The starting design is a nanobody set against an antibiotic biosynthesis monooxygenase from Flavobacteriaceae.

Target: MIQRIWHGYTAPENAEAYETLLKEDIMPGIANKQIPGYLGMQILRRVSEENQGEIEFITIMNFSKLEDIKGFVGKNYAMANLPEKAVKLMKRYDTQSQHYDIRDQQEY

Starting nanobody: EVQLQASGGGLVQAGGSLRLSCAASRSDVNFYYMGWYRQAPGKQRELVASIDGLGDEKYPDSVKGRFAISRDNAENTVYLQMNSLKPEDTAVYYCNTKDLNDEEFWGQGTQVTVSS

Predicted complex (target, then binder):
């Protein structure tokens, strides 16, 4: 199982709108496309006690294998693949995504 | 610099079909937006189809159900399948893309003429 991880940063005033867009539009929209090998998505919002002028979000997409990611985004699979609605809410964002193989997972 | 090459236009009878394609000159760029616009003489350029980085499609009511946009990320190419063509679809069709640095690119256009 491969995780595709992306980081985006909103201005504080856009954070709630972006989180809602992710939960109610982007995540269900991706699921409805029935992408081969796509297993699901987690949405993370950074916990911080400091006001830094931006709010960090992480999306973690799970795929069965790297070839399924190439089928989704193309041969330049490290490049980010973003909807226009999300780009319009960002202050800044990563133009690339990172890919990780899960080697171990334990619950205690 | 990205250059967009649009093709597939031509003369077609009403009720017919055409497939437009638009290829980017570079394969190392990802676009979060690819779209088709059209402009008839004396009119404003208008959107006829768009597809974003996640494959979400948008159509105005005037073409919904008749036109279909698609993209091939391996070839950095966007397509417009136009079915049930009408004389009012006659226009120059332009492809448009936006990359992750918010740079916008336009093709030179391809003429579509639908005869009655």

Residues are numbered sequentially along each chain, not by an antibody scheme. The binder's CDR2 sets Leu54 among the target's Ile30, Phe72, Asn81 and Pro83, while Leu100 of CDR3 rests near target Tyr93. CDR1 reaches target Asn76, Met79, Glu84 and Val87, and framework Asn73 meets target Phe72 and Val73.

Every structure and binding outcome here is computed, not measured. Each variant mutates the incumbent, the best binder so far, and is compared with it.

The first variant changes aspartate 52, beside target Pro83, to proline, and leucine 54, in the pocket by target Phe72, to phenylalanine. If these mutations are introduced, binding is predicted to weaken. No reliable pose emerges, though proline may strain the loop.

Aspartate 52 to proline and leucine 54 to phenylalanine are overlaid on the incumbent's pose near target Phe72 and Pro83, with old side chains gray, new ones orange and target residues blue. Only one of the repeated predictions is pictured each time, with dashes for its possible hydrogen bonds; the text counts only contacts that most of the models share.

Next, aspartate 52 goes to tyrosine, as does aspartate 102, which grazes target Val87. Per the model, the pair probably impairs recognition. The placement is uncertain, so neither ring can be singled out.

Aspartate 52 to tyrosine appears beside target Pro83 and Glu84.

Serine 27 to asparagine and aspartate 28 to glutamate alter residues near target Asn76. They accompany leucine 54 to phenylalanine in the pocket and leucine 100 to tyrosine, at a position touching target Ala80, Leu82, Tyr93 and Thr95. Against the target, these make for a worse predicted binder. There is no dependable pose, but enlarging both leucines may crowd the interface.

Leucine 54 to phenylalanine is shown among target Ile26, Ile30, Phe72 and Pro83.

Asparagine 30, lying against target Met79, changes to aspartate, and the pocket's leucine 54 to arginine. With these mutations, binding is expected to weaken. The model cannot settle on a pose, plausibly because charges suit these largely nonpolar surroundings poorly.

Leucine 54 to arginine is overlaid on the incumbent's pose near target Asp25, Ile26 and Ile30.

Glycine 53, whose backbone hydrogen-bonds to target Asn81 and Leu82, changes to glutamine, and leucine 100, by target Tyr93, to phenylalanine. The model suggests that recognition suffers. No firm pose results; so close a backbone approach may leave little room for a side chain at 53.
--- --- ---
**Exercise:** The output should be exactly the lines above from the line containing "Every structure and" to the line containing "Next, aspartate 52", inclusive, with no other lines.

**Output of the task:**
Every structure and binding outcome here is computed, not measured. Each variant mutates the incumbent, the best binder so far, and is compared with it.

The first variant changes aspartate 52, beside target Pro83, to proline, and leucine 54, in the pocket by target Phe72, to phenylalanine. If these mutations are introduced, binding is predicted to weaken. No reliable pose emerges, though proline may strain the loop.

Aspartate 52 to proline and leucine 54 to phenylalanine are overlaid on the incumbent's pose near target Phe72 and Pro83, with old side chains gray, new ones orange and target residues blue. Only one of the repeated predictions is pictured each time, with dashes for its possible hydrogen bonds; the text counts only contacts that most of the models share.

Next, aspartate 52 goes to tyrosine, as does aspartate 102, which grazes target Val87. Per the model, the pair probably impairs recognition. The placement is uncertain, so neither ring can be singled out.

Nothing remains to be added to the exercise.